Capillarity-Driven Oil Flow in Nanopores: Darcy Scale Analysis of Lucas-Washburn Imbibition Dynamics

TL;DR

This study investigates capillarity-driven oil imbibition in nanoporous silica, demonstrating a Darcy-scale model that accounts for boundary layer effects, with implications for tight oil reservoir flow.

Contribution

It introduces a Darcy scale analysis of Lucas-Washburn imbibition in nanopores, incorporating boundary layer effects and providing quantitative insights into flow reduction.

Findings

Imbibition follows a square-root-of-time Lucas-Washburn law.

Reduced imbibition speed due to a 1.4 nm boundary layer.
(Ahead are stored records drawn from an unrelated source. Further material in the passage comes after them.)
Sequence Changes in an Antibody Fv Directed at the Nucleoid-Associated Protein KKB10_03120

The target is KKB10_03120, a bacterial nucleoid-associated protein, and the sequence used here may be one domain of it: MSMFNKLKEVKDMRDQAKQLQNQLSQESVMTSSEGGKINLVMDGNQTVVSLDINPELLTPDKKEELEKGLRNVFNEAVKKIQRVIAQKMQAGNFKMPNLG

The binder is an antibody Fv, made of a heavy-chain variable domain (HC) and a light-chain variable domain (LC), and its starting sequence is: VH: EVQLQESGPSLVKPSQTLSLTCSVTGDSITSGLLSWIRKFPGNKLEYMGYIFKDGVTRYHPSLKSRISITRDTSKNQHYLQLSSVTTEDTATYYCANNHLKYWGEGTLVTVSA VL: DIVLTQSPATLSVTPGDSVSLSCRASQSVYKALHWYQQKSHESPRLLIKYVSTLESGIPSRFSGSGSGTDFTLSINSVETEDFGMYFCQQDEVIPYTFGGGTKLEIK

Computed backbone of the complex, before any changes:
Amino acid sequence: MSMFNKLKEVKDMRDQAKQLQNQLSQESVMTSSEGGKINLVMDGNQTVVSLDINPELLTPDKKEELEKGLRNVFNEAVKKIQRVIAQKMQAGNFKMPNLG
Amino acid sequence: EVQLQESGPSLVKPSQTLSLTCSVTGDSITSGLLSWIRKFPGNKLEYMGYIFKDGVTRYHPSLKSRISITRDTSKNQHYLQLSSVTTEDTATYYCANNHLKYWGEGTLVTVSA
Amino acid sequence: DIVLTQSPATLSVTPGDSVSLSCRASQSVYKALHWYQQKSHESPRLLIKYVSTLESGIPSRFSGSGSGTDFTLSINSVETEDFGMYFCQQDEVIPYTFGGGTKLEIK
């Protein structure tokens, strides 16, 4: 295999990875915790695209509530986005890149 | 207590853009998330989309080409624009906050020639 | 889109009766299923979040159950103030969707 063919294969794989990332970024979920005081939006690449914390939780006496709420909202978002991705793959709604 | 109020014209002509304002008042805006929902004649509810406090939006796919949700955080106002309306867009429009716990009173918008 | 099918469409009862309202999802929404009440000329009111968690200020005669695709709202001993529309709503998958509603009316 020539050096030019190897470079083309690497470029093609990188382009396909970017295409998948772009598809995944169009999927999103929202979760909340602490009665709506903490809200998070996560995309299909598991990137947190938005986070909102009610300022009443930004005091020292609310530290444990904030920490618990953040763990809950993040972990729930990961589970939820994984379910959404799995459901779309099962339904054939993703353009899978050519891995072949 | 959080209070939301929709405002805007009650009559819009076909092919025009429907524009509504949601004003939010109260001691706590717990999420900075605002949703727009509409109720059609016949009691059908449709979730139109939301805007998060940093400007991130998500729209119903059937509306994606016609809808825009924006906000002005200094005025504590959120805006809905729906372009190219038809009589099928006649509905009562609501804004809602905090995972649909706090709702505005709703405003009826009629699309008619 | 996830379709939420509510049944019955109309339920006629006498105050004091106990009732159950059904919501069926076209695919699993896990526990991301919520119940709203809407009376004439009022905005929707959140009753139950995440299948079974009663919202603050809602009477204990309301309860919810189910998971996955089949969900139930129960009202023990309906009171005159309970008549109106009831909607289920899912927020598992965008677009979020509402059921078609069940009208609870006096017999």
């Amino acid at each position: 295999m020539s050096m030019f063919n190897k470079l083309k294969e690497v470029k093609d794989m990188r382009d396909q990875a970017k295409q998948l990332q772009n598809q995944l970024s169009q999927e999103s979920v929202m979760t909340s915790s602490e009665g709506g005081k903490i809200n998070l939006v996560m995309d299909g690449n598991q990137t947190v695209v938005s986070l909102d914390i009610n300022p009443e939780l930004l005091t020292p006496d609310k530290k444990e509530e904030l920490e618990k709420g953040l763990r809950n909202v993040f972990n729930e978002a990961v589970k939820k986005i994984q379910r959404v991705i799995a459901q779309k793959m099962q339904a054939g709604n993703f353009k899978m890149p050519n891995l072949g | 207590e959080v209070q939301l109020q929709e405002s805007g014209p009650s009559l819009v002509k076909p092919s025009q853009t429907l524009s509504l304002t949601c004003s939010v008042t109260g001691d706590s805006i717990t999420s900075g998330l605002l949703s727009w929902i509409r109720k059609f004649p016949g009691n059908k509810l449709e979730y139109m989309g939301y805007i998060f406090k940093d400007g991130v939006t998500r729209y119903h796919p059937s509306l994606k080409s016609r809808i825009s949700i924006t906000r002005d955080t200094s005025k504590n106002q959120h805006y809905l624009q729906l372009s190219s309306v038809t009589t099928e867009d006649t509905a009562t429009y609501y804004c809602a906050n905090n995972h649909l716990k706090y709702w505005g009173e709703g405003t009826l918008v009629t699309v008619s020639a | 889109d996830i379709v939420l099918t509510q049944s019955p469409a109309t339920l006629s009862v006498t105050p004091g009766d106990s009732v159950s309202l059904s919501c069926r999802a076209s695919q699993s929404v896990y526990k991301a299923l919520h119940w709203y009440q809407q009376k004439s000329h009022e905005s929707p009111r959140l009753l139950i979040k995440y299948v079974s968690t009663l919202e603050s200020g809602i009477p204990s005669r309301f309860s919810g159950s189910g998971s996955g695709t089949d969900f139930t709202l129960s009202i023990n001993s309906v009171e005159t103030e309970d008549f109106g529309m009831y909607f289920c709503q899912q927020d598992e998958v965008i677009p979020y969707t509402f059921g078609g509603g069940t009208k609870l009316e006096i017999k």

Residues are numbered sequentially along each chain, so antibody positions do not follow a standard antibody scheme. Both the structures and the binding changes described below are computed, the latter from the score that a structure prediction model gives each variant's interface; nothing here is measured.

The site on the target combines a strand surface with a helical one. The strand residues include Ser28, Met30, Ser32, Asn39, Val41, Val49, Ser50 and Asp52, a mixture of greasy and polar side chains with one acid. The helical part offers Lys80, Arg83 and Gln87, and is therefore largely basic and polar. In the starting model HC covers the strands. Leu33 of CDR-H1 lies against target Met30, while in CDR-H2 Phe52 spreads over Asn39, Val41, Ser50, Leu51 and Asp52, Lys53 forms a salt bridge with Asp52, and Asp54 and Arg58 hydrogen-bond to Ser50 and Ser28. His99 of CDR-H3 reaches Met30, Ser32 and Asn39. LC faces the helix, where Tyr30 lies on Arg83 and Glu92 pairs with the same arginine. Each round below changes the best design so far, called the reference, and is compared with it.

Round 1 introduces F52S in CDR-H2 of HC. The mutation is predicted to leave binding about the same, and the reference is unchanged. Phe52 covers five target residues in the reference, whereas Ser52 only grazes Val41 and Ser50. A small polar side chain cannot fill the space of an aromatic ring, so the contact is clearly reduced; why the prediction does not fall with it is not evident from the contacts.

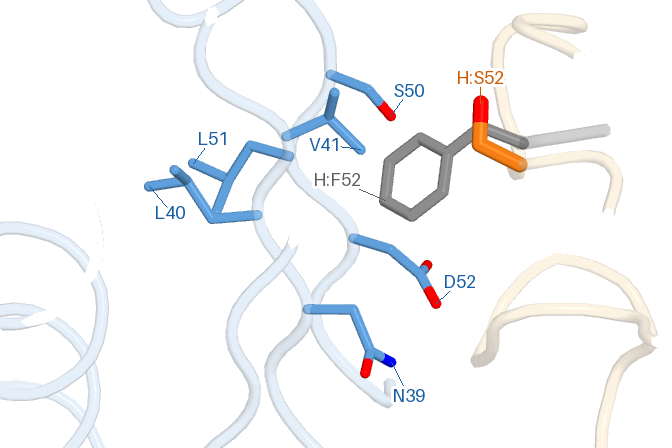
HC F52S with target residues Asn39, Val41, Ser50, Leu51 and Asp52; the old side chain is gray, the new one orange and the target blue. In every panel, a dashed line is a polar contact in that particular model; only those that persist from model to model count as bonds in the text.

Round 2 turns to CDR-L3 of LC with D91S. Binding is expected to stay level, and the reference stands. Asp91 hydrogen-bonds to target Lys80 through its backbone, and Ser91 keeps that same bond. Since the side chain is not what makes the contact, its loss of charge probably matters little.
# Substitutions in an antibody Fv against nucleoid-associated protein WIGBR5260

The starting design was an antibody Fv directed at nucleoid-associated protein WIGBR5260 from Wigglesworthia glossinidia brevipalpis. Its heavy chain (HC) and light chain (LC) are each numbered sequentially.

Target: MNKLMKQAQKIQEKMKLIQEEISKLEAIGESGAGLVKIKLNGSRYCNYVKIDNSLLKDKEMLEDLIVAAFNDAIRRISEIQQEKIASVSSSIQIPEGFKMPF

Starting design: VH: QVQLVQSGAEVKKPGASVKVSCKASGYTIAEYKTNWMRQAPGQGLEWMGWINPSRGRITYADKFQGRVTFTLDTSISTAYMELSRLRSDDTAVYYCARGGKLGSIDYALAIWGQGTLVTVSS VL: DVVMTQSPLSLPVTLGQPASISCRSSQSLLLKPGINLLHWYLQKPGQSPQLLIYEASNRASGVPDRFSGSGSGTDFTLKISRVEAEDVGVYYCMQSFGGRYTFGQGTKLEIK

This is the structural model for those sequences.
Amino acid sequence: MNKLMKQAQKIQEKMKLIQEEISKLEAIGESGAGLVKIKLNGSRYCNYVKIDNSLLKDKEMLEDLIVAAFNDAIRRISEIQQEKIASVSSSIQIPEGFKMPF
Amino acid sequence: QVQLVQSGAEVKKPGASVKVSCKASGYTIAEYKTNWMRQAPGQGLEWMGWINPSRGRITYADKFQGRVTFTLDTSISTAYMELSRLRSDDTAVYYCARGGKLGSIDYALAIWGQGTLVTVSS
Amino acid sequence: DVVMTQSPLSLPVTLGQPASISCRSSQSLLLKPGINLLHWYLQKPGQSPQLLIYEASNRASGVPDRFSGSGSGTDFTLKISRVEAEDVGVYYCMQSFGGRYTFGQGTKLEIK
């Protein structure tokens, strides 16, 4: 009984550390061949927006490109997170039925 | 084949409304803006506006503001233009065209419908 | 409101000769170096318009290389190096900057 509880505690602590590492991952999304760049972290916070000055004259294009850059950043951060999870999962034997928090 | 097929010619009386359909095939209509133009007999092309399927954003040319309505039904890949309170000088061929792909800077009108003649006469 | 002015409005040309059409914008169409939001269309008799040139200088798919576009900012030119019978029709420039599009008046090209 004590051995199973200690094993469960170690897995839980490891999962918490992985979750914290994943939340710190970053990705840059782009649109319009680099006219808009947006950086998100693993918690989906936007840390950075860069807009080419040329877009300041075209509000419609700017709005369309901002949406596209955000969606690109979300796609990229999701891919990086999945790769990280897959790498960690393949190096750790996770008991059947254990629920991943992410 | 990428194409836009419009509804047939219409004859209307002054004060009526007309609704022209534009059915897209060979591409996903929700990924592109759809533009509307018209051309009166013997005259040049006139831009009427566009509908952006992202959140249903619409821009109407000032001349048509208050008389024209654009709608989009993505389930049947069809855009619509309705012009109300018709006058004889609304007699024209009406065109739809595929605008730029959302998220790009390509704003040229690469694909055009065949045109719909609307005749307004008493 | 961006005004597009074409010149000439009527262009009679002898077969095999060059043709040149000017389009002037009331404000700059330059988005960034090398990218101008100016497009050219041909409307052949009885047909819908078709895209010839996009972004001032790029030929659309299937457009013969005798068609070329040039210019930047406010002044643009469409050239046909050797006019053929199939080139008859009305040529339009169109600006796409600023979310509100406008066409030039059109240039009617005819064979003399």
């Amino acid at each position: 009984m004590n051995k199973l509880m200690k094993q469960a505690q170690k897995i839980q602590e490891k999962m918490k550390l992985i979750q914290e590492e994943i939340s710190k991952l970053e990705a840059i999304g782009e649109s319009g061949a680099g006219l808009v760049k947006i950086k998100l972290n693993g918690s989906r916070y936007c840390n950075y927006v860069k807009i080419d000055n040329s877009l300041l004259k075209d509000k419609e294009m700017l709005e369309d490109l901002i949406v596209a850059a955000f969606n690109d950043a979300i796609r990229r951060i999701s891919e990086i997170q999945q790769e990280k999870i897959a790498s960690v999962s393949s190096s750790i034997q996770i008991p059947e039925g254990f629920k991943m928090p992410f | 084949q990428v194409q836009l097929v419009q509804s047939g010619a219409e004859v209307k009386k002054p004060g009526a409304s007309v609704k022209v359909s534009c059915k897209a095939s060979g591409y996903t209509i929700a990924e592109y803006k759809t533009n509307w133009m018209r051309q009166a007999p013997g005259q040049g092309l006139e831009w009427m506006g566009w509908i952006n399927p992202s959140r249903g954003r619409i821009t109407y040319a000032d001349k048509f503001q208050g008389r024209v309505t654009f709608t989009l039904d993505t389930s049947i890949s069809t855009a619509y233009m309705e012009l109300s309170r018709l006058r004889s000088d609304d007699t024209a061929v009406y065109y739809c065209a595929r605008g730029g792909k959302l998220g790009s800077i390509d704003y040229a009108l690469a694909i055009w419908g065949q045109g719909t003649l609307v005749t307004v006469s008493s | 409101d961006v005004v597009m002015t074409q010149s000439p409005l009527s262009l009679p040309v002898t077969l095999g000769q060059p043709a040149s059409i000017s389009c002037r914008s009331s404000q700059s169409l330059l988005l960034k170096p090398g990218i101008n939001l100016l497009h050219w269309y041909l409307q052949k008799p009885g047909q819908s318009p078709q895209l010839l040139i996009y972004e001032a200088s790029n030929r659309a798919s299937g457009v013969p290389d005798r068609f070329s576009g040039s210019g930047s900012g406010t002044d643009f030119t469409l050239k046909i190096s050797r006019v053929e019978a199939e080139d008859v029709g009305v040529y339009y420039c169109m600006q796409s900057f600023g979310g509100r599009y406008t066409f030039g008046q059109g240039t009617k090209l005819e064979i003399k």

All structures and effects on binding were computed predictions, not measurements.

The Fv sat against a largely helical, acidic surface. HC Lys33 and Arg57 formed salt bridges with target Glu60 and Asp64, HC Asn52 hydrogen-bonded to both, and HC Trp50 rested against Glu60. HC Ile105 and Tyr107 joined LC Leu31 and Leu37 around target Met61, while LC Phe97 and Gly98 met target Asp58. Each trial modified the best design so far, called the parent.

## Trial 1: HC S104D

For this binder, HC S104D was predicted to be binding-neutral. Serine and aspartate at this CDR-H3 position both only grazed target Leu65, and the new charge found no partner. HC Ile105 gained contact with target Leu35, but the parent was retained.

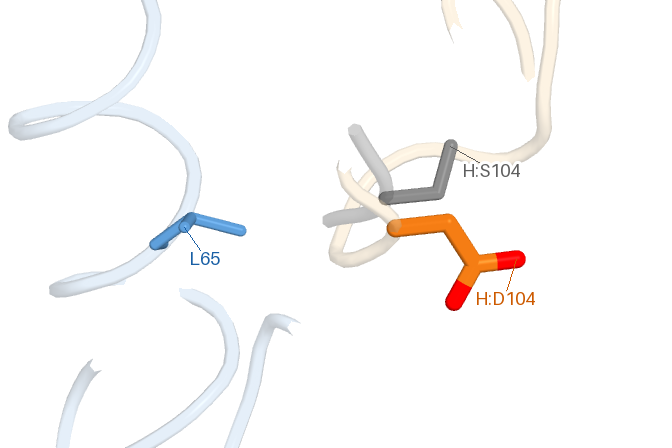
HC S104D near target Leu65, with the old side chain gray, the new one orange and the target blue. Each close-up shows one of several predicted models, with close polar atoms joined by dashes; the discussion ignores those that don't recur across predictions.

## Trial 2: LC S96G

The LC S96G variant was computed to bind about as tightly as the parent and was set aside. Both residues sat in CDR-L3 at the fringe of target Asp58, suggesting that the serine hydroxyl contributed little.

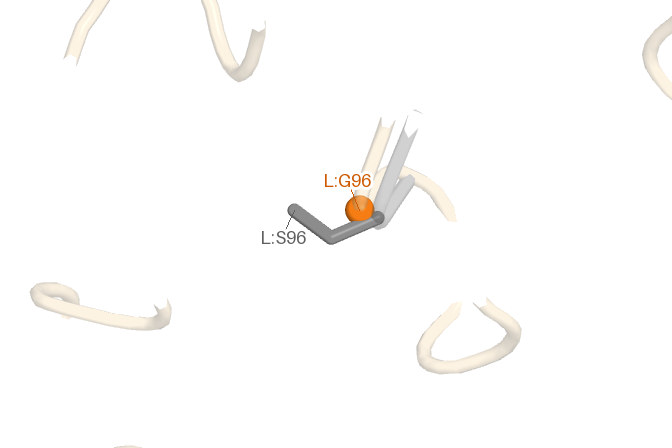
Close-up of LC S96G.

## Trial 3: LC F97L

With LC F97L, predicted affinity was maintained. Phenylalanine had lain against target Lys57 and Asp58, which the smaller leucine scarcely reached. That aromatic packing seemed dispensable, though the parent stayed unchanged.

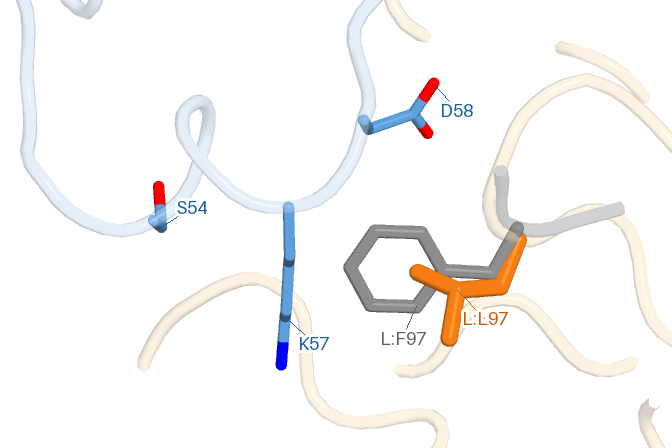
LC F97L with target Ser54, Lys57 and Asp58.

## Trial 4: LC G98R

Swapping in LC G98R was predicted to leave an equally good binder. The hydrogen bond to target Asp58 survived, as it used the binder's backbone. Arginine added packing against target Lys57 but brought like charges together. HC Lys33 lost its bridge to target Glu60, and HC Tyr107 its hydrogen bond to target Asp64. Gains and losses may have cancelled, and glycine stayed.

Validation of Darcy scale description for nanoporous media.

Abstract

We present gravimetrical and optical imaging experiments on the capillarity-driven imbibition of silicone oils in monolithic silica glasses traversed by 3D networks of pores (mesoporous Vycor glass with 6.5 nm or 10 nm pore diameters). As evidenced by a robust square-root-of-time Lucas-Washburn (L-W) filling kinetics, the capillary rise is governed by a balance of capillarity and viscous drag forces in the absence of inertia and gravitational effects over the entire experimental times studied, ranging from a few seconds up to 10 days. A video on the infiltration process corroborates a collective pore filling as well as pronounced imbibition front broadening resulting from the capillarity and permeability disorder, typical of Vycor glasses. The transport process is analyzed within a Darcy scale description, considering a generalized pre-factor of the L-W law, termed Lucas-Washburn-Darcy imbibition ability. It assumes a Hagen-Poiseuille velocity profile in the pores and depends on the porosity, the mean pore diameter, the tortuosity and the velocity slip length and thus on the effective hydraulic pore diameter. For both matrices a reduced imbibition speed and thus reduced imbibition ability, compared to the one assuming the nominal pore diameter, bulk fluidity and bulk capillarity, can be quantitatively traced to an immobile, pore-wall adsorbed boundary layer of 1.4 nm thickness. Presumably, it consists of a monolayer of water molecules adsorbed on the hydrophilic pore walls covered by a monolayer of flat-laying silicone oil molecules. Our study highlights the importance of immobile nanoscopic boundary layers on the flow in tight oil reservoirs as well as the validity of the Darcy scale description for transport in mesoporous media.